Later I shall plan a way to execute this properly. Dope her up until she passes out and have her wake up in my basement. Sounds like a plan until someone hears her screaming for help. Perhaps a trip to another country on a secluded property.
A beach house.
My thoughts of what I am to do are halted by a patient shouting loudly at a nurse. The humour in her eyes indicate she wants to be sedated. Few and far between there are adults who act out because they enjoy getting Ativan shots. It's no different than those who break one of their fingers for a thirty day supply of oxycodone.
I feel like a degenerate sometimes too.
Maybe I am. The closet junkie conduct instills a deep shame I must not acknowledge, for every second I think of the failures I've succumbed to brings on my inner insanity like electricity meeting water. It is beyond difficult to forgive. You can call me a weak one.

I'm exhausted by the end of the day. I look forward to arriving home and procrastinating on my plans to take care of the halfwit. Junk first. Homicidal ideation next. Go to bed for my regular occupation the following day. Rinse and repeat. It irks me, how it is a conspiracy to some people in regards to clinical depression's existence.
What a blessing it would be to be able to question if depression were a myth.
The warm blanket sensation I feel after doping myself leads me to think about her. How she destroyed something beneficial for her. A system that was teaching her about men lead to her ultimate mistake; attempting to manipulate one. I no longer see the beauty in her face.
My emotions are a sea of misery. Meth is a wonderful curing agent for ignoring your feelings and replacing them with mania. I spend the rest of the night jerking myself off instead of planning.
At 4A.M. I receive a call from Melody in where she claims she has been unable to sleep all night. That she feels something horrible is about to happen to her. I inform her most people with high levels of anxiety experience this sense of impending catastrophe, as well as paranoia. She does not have my invite to crash in my bed and wake up alive.

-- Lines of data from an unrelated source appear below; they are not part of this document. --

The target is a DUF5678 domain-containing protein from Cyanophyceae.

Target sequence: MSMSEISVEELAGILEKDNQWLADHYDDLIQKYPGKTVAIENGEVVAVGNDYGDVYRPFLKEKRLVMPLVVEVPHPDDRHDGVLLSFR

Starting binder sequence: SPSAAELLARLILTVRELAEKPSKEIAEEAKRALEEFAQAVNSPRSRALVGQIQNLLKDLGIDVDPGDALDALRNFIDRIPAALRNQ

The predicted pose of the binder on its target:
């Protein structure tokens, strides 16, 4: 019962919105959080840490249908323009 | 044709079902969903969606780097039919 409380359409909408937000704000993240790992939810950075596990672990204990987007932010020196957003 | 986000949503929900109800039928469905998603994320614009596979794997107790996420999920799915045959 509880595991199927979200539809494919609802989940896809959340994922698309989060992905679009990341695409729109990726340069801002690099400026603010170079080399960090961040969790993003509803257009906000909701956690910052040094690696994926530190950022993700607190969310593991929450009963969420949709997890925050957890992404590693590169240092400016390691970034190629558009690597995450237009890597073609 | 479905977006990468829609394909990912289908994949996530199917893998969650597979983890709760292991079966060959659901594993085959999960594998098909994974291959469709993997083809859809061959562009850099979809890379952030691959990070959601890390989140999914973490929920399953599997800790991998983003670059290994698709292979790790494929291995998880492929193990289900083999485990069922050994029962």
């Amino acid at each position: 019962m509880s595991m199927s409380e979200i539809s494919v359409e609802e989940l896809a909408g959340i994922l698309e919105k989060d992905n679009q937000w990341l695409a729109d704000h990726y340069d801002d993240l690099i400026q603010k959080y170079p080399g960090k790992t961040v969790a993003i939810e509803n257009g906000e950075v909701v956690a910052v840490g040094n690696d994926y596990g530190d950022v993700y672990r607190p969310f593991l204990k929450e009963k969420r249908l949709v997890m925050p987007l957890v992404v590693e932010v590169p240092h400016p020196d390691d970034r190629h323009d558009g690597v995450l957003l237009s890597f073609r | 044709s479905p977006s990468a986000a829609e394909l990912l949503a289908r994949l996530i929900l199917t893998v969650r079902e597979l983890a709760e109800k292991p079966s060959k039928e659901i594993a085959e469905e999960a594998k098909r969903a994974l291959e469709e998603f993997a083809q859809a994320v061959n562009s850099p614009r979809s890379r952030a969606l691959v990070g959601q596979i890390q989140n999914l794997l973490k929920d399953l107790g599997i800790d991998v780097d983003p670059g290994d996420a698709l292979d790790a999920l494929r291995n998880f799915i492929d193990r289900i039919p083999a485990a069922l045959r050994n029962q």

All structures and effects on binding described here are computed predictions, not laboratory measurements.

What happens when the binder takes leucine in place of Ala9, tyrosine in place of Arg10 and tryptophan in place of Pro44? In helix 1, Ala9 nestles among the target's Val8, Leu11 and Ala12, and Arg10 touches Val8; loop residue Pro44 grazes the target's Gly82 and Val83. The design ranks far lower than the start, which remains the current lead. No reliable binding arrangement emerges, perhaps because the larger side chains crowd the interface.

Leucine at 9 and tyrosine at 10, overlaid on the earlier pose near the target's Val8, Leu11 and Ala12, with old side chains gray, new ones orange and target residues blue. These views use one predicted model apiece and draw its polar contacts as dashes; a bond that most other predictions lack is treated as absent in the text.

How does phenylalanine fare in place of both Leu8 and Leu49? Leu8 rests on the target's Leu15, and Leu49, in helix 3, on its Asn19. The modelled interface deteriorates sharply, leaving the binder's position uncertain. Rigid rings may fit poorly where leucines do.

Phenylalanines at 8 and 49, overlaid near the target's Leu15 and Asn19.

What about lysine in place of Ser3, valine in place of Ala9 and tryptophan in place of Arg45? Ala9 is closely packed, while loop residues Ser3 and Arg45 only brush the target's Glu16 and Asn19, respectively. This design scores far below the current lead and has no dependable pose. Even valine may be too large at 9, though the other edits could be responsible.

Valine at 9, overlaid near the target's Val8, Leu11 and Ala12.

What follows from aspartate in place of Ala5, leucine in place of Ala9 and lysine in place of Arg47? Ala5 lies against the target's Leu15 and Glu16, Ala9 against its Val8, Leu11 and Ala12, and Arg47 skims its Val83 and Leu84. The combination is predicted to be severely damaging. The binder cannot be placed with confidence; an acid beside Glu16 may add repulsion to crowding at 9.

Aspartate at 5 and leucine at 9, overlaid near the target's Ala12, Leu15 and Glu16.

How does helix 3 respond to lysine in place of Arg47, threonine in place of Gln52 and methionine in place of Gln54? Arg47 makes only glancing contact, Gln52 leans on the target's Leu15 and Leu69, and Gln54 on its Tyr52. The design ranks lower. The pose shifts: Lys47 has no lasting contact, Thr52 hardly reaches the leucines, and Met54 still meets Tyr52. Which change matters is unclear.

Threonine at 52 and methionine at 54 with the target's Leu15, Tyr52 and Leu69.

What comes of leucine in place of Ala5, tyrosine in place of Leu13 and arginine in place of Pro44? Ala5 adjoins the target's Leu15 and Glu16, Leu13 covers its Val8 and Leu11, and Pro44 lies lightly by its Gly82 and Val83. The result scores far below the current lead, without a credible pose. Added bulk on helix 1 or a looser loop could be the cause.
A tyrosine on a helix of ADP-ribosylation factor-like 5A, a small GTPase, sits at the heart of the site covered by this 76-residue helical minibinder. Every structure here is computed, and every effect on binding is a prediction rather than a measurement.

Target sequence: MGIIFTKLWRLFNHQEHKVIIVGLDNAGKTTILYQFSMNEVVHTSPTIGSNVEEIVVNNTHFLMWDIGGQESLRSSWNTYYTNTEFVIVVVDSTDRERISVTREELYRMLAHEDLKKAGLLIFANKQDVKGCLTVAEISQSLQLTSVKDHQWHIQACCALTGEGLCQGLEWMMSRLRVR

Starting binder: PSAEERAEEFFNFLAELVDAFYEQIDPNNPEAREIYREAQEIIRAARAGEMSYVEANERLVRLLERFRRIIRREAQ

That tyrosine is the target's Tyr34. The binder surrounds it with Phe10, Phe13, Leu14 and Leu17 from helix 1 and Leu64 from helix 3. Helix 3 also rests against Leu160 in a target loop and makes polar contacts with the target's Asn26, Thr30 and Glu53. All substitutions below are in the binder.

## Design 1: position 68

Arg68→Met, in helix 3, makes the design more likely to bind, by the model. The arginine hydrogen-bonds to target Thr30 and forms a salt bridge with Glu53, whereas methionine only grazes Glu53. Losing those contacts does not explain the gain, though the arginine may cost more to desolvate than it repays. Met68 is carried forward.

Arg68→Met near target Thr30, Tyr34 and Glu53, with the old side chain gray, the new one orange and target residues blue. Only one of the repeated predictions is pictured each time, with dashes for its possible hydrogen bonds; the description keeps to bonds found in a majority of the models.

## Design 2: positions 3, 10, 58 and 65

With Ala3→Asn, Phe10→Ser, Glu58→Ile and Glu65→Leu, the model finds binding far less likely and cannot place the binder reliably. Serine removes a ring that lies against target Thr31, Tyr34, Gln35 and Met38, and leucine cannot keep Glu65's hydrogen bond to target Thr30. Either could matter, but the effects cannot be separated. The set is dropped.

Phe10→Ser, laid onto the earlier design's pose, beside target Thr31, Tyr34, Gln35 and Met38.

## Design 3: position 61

When she's done talking, she says goodnight and hangs up. It's the morning. Is Matt drugging her? I haven't spoken to him nor paid him.
The amount of pressure I'm under to fix my problems is moderate. My need to let them get worse breaks the imaginary scale. There is something wonderful about triggering the inner volatile core of yourself into erupting. People bide their anger constantly. Take most patients who threaten to harm others for example. Or humans who drink their anxieties away. Nothing gets resolved. That is the point of self destruction, to experience the worst and start over again.
The rest of the morning before returning to work is spent snorting coke to sober myself from the opiate high I used to ward away the effective stimulants from earlier. I watch the news as well. Information no one is going to use in their everyday lives gets spat at me through the screen; this includes updates on celebrity marriages and news about neo pop music. I end up sitting through about thirty minutes of this superficial channel before I realize I must go.
Once it's time to leave the house, a sick feeling hits me. I have sunk so low by relapsing and going mad. The day I acted on my declining mental health by using should've sounded an alarm in my brain that things weren't alright. There is no going back now, for my natural propensities have taken over my moral conscience and that will not change for awhile. Nothing is worth it.